--- Work order ---
Emit a verbatim copy of the lines below from the line with "## Step 3: Position 107" through the line with "G104→F was predicted", excluding pictures and everything outside that range.

======== Extracted data

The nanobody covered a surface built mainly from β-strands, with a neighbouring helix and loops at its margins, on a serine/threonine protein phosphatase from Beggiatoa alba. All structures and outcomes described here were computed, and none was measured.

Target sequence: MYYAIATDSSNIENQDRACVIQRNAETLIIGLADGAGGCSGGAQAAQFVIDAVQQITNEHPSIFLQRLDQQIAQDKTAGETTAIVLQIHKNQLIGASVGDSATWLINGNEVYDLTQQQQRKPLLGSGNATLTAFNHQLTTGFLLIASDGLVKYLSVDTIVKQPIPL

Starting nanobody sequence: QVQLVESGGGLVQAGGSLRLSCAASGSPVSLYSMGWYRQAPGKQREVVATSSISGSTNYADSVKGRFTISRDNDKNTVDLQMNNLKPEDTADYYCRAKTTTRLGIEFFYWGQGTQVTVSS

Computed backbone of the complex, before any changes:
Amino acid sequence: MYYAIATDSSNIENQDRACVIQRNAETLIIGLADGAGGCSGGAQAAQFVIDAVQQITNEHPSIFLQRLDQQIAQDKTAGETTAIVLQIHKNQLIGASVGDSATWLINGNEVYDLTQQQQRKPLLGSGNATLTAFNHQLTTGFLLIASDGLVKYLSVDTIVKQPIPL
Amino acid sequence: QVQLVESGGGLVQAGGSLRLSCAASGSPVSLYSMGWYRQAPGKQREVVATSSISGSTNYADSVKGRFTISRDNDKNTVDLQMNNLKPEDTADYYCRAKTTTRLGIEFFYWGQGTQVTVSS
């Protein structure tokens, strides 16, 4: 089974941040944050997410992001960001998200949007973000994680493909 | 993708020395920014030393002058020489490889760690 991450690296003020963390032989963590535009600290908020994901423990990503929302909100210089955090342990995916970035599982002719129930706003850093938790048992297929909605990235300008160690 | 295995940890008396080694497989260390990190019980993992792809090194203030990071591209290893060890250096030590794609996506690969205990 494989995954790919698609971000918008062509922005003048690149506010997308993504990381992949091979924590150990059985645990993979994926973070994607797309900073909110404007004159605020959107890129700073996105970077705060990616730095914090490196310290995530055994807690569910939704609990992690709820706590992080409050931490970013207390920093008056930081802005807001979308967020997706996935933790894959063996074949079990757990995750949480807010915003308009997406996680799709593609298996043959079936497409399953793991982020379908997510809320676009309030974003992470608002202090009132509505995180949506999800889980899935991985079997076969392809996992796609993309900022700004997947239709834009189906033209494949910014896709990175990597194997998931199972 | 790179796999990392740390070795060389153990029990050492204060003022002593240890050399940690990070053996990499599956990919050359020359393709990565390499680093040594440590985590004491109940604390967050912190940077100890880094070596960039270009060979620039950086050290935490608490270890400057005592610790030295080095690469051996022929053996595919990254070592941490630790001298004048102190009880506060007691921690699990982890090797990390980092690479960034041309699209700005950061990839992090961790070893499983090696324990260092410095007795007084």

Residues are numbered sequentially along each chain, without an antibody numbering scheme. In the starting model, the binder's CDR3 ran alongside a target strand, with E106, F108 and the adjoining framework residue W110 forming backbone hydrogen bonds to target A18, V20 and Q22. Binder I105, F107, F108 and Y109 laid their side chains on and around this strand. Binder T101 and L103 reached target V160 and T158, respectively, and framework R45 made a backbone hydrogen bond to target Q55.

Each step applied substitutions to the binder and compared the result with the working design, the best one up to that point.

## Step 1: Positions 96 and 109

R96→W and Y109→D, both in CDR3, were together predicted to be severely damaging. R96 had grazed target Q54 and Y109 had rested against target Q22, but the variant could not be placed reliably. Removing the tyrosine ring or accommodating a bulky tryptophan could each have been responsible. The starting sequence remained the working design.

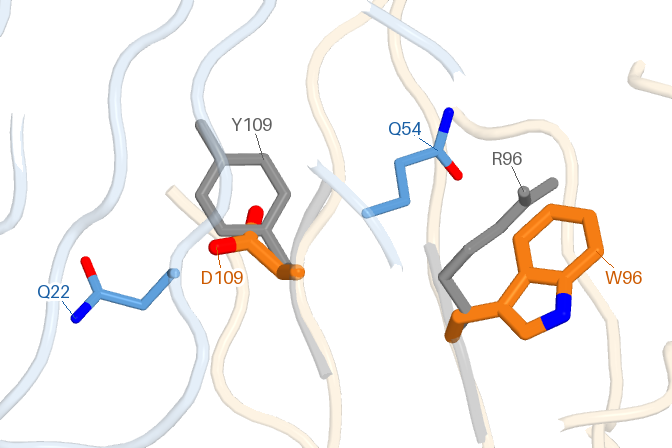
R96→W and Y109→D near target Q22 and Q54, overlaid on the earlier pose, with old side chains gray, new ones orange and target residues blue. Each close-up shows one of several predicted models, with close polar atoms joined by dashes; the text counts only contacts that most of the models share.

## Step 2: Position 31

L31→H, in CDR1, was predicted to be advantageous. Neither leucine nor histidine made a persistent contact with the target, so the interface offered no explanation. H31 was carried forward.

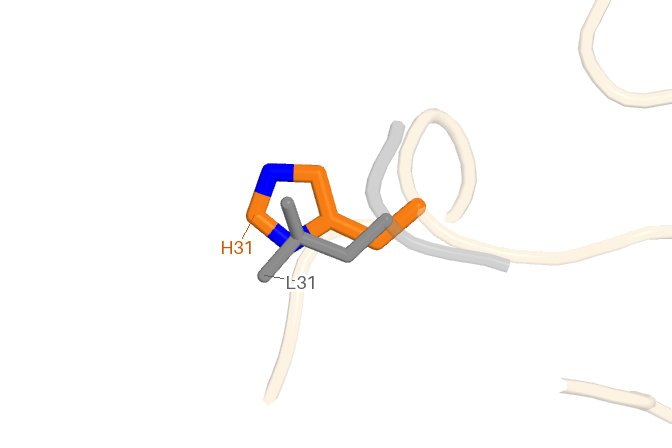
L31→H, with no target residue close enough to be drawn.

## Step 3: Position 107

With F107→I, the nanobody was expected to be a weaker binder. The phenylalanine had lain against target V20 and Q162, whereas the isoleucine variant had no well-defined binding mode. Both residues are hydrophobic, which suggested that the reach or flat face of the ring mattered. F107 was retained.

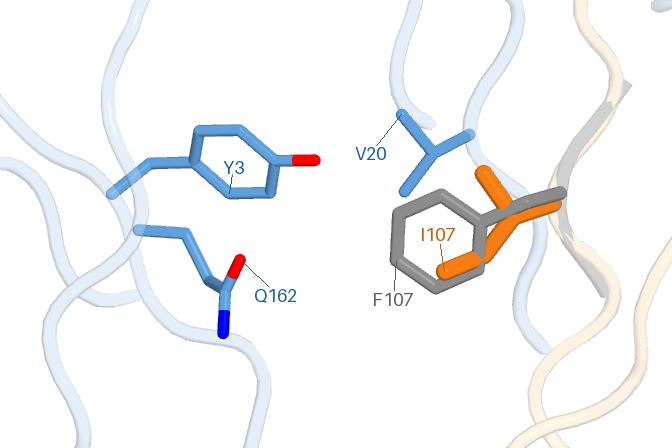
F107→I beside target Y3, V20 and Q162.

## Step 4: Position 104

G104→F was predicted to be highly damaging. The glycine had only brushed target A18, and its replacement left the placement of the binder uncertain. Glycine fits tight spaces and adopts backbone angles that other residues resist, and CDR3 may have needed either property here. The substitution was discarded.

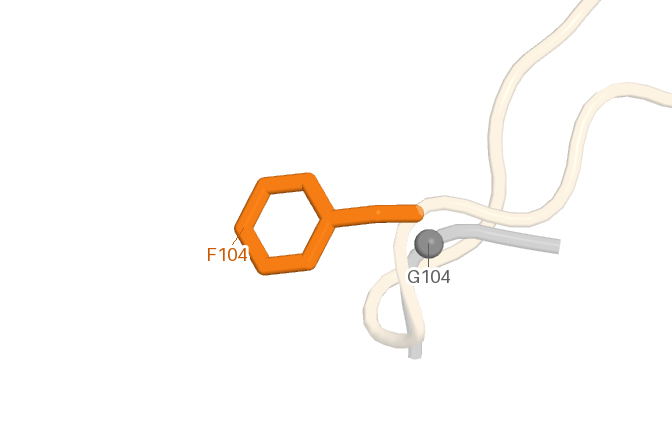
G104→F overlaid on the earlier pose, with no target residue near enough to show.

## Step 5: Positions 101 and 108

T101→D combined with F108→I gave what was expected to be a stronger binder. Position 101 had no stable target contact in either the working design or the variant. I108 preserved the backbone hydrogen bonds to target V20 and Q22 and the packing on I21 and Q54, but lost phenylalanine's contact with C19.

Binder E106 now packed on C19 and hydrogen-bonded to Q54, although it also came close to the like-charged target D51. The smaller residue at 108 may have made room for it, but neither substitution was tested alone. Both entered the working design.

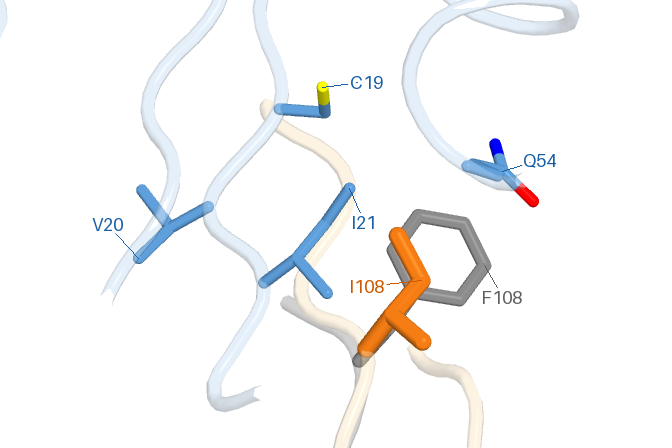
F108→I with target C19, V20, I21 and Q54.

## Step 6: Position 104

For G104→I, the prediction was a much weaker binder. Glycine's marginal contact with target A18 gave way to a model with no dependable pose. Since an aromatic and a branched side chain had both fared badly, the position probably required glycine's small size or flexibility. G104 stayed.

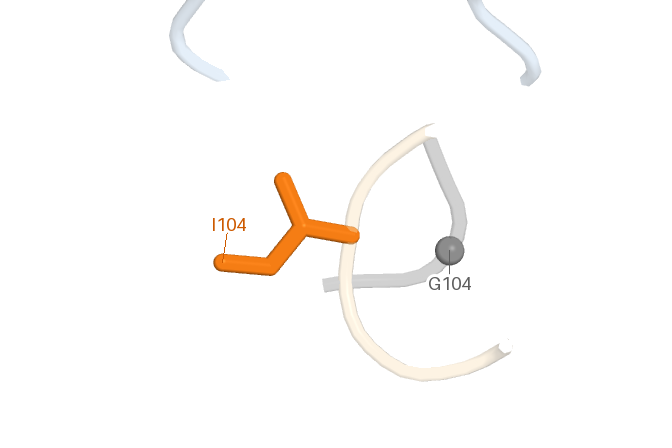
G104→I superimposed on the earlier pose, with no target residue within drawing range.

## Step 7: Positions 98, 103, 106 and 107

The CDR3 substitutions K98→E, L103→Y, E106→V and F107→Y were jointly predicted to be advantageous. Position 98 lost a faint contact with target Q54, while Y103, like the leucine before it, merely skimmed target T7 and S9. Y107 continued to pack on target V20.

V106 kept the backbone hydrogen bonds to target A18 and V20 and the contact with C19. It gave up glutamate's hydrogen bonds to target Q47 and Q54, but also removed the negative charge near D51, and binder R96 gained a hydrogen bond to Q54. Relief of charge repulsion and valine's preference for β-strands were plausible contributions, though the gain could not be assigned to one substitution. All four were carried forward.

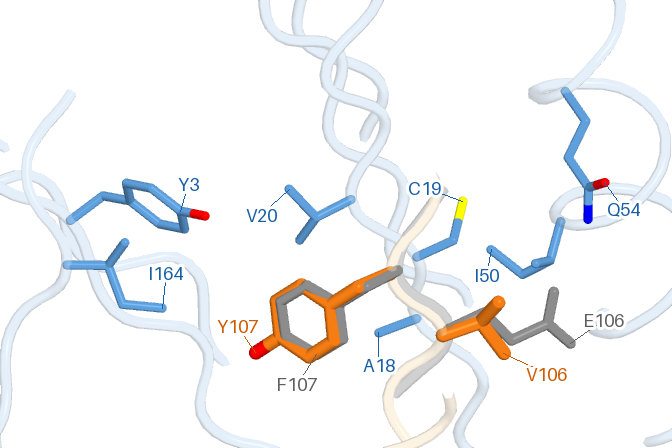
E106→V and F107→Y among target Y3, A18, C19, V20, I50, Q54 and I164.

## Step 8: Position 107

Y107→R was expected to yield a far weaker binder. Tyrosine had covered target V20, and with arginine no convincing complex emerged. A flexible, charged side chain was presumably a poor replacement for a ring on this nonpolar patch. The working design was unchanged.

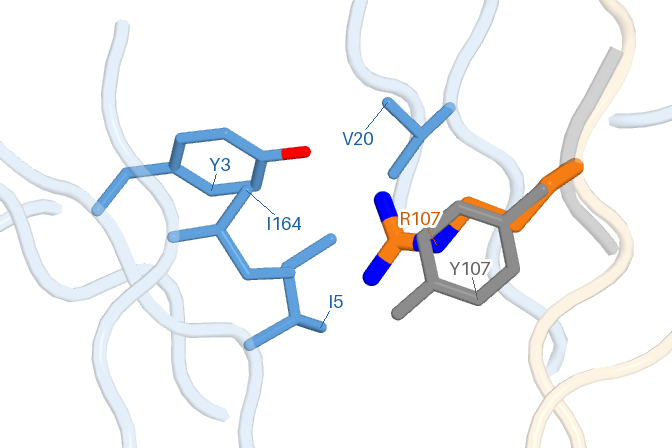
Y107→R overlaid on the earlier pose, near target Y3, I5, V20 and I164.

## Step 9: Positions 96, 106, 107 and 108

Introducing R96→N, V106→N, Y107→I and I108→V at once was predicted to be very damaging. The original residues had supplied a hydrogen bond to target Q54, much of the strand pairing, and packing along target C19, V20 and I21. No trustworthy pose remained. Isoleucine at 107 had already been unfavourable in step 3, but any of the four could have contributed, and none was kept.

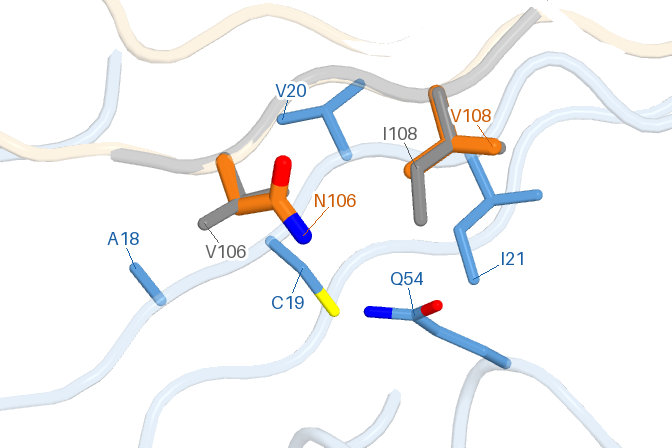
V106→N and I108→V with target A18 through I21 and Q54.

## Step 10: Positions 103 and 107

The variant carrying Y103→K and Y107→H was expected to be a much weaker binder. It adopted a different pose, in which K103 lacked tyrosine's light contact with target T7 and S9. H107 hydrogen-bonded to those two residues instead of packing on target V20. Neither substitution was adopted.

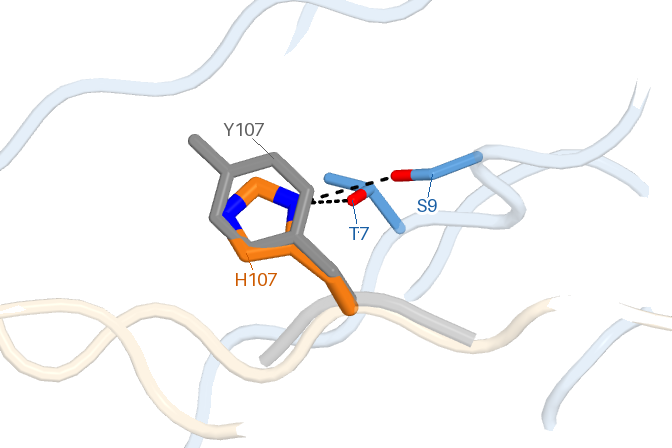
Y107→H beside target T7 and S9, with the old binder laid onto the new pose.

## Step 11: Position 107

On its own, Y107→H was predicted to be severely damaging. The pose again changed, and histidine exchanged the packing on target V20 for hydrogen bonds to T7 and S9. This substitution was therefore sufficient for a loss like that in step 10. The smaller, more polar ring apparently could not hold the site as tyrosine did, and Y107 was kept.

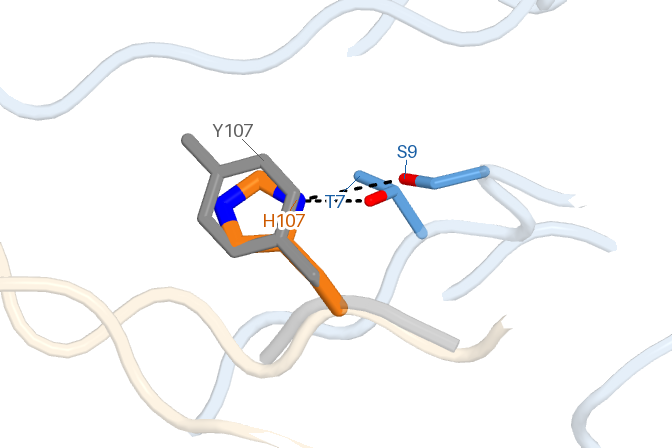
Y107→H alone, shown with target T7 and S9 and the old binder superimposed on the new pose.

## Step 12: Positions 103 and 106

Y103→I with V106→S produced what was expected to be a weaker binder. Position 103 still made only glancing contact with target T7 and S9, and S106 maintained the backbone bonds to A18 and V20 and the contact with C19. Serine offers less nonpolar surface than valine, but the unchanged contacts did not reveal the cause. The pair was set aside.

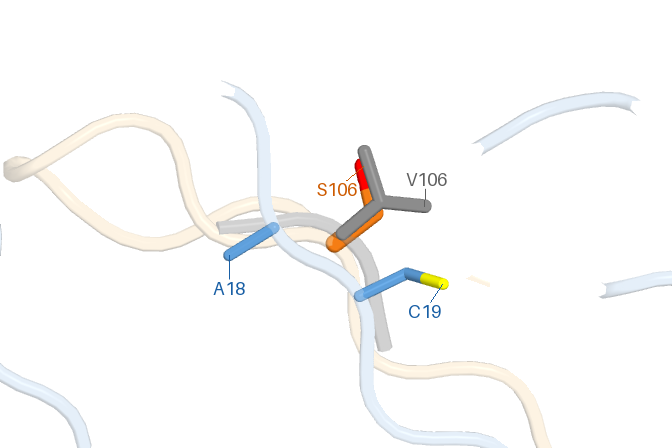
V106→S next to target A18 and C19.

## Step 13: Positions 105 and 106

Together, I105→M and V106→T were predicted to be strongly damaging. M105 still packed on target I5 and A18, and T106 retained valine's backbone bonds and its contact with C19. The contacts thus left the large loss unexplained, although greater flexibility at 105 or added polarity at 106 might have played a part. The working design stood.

================

--- Response to the task ---
## Step 3: Position 107

With F107→I, the nanobody was expected to be a weaker binder. The phenylalanine had lain against target V20 and Q162, whereas the isoleucine variant had no well-defined binding mode. Both residues are hydrophobic, which suggested that the reach or flat face of the ring mattered. F107 was retained.

F107→I beside target Y3, V20 and Q162.

## Step 4: Position 104

G104→F was predicted to be highly damaging. The glycine had only brushed target A18, and its replacement left the placement of the binder uncertain. Glycine fits tight spaces and adopts backbone angles that other residues resist, and CDR3 may have needed either property here. The substitution was discarded.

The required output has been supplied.